What is a rip current?
Rip currents are powerful currents of water moving directly away from the shore. Their strength increases with higher surf and swells, and so the danger increases during tropical storms, but they can form on any beach with breaking waves, even waves as low as two to three feet high, and even when the weather is calm.
Rip currents can move faster than an Olympic swimmer and can carry waders or even the strongest swimmer away from the shore. They don’t pull you underwater, they just pull you away from shore. Most swimmers will panic and try to swim against the current, which can quickly tire them out and cause them to drown.
How to stay safe at the beach
Try to always swim on a beach with a lifeguard.

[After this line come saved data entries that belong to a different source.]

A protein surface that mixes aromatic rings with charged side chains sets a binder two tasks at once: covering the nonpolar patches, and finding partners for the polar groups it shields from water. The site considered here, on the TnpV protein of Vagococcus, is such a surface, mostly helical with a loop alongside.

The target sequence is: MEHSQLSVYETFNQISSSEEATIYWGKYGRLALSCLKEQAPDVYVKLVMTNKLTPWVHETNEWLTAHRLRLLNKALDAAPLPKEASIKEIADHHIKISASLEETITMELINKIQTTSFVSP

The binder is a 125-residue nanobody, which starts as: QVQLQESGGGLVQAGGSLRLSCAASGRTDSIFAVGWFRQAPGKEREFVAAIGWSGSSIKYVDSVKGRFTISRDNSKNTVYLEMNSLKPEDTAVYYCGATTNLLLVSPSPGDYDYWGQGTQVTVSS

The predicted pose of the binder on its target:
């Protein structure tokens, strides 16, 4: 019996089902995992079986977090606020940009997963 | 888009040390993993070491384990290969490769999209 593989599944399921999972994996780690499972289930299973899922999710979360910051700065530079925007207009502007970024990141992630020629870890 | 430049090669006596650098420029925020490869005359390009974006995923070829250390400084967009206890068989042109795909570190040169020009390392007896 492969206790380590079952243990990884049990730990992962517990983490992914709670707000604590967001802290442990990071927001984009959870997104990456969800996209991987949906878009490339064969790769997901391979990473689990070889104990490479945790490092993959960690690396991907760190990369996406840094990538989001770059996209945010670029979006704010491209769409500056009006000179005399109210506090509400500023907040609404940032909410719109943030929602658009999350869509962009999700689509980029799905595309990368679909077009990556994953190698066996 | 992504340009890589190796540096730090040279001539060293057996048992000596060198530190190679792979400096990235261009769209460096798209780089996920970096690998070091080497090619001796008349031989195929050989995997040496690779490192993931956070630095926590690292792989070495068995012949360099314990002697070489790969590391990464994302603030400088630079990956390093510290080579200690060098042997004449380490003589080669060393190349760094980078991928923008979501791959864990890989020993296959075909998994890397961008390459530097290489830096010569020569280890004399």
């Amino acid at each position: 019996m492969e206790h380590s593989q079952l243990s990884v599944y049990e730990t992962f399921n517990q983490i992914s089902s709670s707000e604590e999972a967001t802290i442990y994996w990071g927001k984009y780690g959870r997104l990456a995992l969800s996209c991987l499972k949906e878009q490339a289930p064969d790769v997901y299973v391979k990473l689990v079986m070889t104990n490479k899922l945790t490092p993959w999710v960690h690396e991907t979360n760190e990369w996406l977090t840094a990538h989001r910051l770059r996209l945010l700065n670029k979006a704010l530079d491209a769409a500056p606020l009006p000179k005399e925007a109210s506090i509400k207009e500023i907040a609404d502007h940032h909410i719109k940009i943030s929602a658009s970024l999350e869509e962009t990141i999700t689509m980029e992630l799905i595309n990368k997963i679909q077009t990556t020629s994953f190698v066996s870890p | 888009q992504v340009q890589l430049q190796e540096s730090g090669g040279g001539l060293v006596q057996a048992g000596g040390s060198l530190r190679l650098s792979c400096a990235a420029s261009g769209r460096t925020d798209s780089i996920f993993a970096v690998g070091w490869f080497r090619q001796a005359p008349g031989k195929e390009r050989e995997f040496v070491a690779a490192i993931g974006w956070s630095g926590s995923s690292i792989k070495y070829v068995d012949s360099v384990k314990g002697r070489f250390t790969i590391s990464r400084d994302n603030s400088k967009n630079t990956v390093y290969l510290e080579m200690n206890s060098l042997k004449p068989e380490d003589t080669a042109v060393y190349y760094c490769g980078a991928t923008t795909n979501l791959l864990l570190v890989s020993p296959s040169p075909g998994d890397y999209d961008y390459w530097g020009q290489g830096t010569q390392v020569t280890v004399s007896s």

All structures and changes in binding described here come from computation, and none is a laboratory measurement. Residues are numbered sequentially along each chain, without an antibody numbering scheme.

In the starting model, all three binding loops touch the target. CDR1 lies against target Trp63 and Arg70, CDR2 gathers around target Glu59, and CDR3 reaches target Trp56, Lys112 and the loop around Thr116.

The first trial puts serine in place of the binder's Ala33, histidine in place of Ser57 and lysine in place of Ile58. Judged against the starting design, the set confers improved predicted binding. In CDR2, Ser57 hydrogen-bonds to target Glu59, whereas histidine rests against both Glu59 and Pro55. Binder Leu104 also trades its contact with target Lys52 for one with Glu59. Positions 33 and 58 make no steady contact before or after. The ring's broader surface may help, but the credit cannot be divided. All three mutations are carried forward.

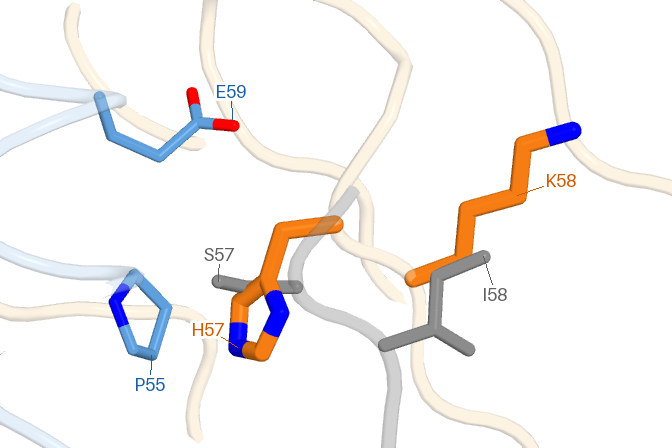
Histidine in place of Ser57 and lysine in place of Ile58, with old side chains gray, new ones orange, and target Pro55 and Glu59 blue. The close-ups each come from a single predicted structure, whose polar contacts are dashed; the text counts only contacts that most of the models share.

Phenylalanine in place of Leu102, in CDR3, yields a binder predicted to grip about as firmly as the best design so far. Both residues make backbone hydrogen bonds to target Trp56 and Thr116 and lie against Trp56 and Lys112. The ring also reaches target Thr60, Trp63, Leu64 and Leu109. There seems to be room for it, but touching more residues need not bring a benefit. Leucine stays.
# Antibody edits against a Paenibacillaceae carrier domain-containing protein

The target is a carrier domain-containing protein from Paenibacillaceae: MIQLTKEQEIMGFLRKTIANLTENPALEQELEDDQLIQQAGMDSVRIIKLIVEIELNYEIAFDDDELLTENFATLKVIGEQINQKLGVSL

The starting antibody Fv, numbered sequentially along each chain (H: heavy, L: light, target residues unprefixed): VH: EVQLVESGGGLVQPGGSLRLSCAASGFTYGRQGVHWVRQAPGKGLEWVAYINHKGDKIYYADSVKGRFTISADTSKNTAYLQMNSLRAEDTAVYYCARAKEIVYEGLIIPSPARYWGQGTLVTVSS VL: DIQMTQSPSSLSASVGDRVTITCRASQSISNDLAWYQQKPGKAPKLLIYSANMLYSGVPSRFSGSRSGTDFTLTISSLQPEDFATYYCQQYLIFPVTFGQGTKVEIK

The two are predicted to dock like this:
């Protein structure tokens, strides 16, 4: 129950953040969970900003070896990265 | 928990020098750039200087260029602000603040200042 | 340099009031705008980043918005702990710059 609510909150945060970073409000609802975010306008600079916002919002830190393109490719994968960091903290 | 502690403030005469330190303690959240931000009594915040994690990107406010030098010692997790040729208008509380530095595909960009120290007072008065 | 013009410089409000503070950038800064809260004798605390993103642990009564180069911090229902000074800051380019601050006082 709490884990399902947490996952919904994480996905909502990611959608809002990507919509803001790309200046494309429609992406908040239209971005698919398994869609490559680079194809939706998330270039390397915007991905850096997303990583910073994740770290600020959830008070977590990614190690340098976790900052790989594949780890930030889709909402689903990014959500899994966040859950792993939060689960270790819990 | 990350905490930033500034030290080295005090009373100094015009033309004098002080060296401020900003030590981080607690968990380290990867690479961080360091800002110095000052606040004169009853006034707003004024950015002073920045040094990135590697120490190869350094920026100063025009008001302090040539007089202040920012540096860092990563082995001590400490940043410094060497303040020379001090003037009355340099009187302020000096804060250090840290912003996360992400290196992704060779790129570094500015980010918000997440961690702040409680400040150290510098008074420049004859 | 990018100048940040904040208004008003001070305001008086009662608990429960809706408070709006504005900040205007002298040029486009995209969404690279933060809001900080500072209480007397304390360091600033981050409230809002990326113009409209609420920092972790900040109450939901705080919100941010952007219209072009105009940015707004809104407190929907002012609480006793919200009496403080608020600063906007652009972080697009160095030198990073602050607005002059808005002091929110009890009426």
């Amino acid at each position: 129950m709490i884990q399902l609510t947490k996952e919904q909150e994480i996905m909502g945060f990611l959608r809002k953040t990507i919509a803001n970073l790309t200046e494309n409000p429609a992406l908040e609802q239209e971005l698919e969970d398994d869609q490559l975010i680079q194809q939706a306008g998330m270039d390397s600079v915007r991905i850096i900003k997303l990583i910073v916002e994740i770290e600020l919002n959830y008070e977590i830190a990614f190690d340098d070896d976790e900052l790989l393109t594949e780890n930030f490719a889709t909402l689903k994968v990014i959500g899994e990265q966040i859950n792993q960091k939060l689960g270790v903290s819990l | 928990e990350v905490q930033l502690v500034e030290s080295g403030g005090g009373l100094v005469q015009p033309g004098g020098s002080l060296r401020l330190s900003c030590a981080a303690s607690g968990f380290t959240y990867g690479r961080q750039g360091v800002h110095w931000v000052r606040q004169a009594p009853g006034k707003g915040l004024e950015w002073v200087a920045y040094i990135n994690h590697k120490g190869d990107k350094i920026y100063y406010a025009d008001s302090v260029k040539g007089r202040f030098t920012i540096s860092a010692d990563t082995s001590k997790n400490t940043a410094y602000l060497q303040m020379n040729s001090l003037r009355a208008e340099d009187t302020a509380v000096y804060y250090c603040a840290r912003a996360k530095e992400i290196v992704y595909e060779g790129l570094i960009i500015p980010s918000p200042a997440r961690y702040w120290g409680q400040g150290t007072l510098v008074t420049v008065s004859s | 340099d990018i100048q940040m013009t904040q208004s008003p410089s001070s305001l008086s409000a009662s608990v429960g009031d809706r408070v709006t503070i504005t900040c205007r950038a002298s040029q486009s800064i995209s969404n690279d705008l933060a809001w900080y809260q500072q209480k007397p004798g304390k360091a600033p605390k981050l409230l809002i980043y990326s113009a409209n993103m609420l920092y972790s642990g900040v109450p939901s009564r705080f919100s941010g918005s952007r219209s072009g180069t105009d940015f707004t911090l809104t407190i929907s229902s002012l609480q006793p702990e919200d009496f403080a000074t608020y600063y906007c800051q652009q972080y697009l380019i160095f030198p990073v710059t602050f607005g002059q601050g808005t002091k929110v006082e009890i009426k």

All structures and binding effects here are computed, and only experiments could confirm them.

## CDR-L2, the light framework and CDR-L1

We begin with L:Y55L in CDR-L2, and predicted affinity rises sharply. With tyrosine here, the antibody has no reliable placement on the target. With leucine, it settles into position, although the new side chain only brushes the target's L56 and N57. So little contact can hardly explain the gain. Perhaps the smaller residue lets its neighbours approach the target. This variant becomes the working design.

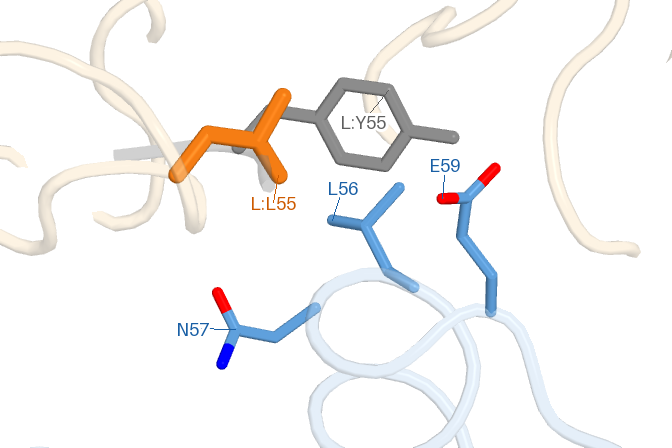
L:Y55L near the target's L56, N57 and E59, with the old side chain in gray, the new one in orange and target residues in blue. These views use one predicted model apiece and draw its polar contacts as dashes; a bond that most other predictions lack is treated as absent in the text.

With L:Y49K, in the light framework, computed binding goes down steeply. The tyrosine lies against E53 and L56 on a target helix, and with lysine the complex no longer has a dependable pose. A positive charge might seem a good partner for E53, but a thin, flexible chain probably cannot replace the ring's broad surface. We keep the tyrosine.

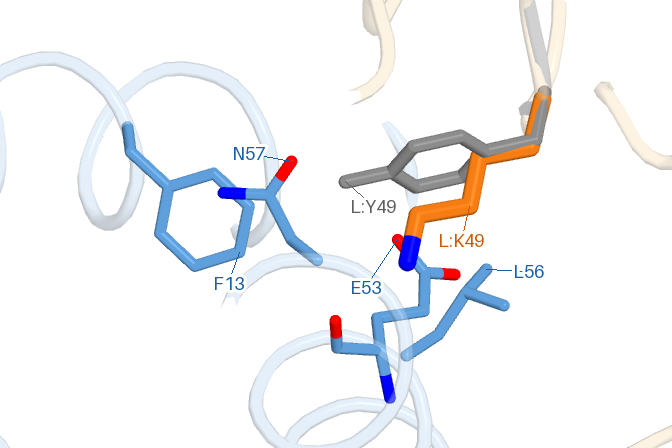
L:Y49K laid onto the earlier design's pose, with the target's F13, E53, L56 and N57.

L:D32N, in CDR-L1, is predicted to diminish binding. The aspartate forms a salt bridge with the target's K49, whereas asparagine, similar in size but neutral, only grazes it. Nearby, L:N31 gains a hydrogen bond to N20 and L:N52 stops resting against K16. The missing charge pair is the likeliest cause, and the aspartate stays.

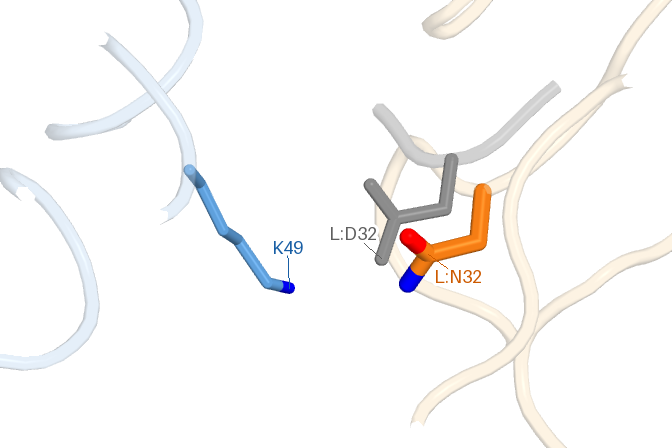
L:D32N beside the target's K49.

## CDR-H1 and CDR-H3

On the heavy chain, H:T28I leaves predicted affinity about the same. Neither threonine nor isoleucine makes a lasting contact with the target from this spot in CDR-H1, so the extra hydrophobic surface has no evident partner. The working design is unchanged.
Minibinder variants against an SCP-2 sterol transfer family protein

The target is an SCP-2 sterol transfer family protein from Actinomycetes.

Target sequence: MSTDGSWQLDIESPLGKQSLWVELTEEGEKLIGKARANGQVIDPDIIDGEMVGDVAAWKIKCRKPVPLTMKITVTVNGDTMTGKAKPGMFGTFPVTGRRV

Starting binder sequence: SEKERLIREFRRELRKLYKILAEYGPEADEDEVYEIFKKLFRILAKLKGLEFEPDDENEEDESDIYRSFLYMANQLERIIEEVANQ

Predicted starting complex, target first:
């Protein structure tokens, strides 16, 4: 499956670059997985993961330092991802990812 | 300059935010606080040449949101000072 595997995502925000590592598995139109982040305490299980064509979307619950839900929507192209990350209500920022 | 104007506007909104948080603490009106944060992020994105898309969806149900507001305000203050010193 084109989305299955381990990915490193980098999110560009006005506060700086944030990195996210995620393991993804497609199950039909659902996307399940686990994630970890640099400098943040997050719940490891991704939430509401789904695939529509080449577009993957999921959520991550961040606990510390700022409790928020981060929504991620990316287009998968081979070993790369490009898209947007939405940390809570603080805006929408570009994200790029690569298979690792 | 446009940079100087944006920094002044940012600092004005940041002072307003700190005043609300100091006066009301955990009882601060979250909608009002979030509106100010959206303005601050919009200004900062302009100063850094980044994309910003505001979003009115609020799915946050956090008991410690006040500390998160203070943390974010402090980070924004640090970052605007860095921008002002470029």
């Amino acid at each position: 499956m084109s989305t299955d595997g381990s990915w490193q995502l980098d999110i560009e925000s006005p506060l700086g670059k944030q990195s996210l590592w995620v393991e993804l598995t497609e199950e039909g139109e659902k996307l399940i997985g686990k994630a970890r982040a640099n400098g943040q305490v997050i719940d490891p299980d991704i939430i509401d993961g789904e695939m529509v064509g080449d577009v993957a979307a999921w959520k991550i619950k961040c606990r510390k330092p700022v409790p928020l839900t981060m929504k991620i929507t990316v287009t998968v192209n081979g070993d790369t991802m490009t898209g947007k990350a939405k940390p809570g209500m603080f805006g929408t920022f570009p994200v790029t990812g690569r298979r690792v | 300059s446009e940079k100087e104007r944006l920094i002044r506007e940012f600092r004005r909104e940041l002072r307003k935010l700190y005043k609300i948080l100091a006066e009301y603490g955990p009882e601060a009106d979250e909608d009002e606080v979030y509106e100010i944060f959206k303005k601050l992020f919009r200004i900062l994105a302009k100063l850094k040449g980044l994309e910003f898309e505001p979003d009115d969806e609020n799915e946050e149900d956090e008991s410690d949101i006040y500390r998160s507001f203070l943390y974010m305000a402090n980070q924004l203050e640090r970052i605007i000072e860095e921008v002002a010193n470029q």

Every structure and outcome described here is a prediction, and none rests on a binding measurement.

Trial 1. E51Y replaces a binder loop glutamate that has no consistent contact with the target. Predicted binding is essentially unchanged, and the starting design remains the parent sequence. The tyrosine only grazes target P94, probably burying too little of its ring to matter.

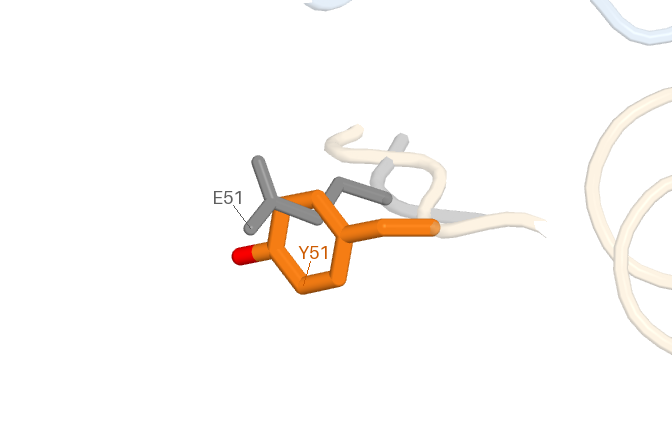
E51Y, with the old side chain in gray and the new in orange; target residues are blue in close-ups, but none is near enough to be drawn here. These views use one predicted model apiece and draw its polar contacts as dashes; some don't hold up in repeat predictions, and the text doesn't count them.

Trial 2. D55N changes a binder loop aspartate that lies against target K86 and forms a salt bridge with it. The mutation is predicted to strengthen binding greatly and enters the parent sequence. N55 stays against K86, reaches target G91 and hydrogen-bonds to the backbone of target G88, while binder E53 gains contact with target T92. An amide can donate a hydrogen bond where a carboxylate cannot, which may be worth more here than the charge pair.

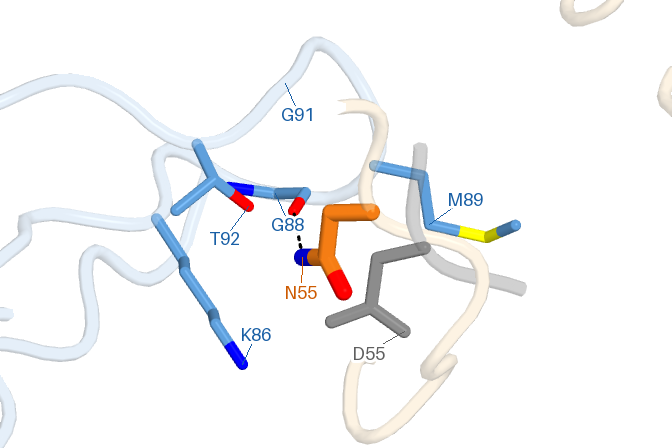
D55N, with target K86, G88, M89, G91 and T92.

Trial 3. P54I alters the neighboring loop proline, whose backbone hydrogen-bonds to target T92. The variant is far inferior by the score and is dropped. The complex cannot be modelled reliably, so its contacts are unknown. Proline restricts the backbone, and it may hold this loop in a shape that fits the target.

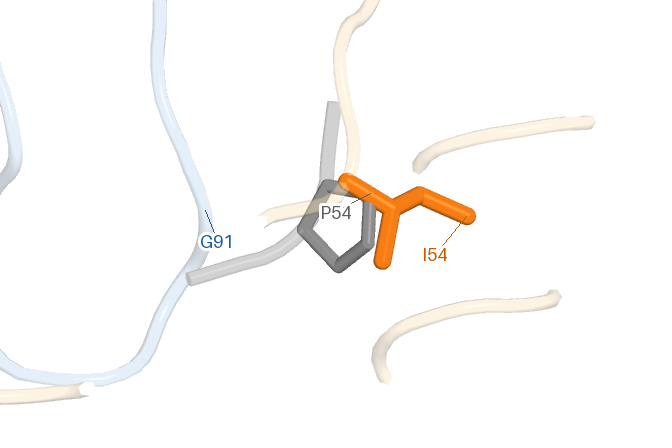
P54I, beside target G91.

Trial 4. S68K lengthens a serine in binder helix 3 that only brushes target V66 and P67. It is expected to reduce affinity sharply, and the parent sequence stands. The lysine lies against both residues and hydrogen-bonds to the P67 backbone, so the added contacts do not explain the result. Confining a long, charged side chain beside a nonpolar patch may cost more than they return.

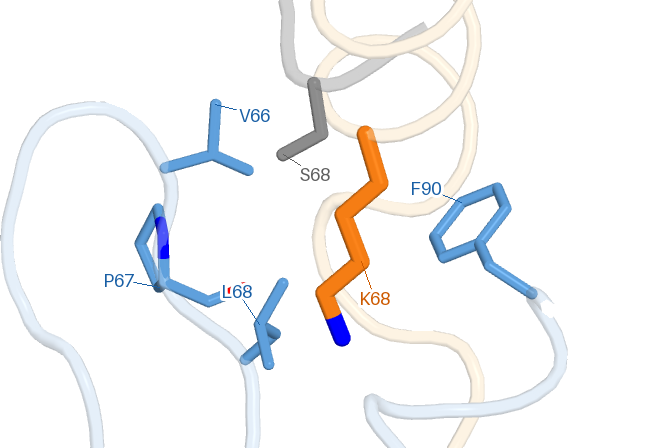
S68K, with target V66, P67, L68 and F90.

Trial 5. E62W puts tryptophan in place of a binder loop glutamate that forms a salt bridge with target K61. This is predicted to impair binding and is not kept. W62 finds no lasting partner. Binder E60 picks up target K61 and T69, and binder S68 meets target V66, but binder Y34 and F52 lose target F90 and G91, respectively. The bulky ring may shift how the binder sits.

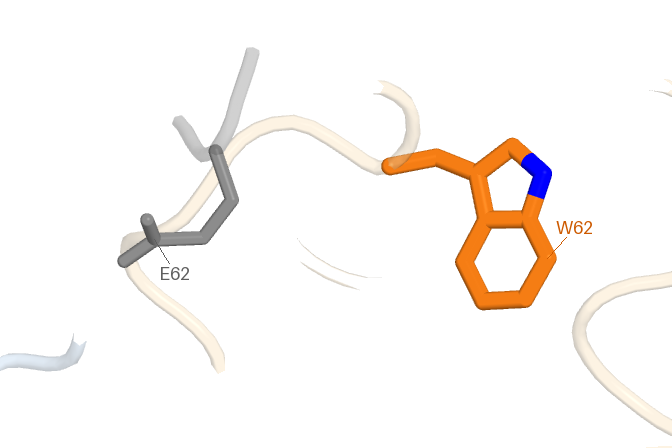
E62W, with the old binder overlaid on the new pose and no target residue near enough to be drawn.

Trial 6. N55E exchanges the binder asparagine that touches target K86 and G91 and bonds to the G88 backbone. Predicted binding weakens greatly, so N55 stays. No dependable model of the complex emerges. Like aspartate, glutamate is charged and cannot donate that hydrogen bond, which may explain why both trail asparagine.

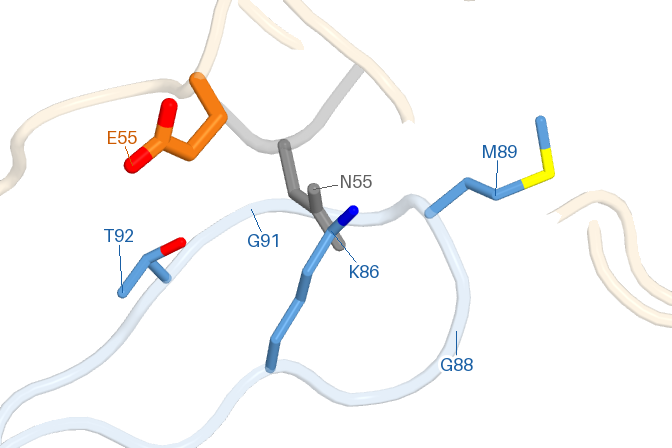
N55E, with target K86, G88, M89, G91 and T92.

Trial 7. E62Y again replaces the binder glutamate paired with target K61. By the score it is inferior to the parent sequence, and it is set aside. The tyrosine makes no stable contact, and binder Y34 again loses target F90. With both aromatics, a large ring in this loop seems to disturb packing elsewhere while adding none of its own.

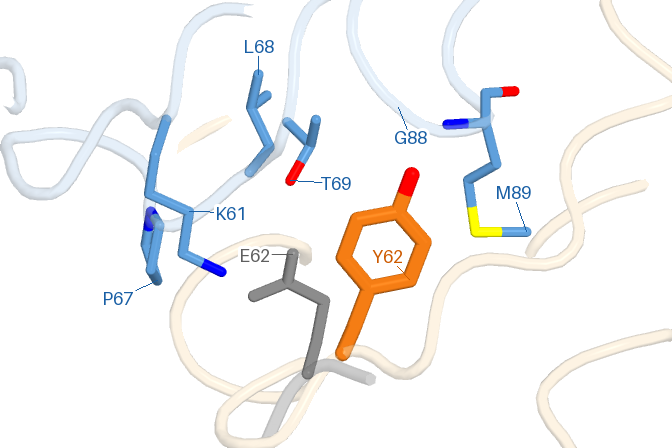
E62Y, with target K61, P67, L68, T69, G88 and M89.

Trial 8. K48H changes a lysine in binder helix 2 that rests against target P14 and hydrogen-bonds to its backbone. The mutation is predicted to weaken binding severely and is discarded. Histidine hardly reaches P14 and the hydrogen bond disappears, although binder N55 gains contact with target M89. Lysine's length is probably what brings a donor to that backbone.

Before going into the water, look to see if a sign has been posted warning about rip currents, and talk with a lifeguard about current conditions.
Avoid swimming or wading near the shore where waves aren't breaking, or where there are flat spots in the line of breaking waves. Another indication of a rip current might be where there's foam or sediment in the water being transported away from the beach offshore.
If in doubt, don’t go out! If you choose to swim on beaches without a lifeguard, never swim alone. Take a friend and be sure they have a floatation device they can throw to you and that they also have a cell phone to call 911 for help.
If you’re caught in a rip current:
- Relax; rip currents don’t pull you under.
- Don’t try to swim back to shore against the current.
- Swim parallel to the shore until out of the current.
- If you can’t escape, float or tread water until you escape the current or are rescued.
- If you need help, draw attention to yourself by yelling and waving for assistance.
How to help someone else caught in a rip current:
- Don’t become a victim yourself.
- Call a lifeguard.
- If a lifeguard isn’t available, call 911.
- Throw the person something that floats (like a lifejacket, body board, inflatable tube or raft).
- Don’t enter the water without a floatation device.
- You can also yell instructions to the person on how to escape the rip current until help arrives.
Remember "RIP" current survival steps:
- Relax! Don’t panic.
- ‘I need help!’ Call for assistance.
- Parallel – swim parallel to shore to get out of the rip current.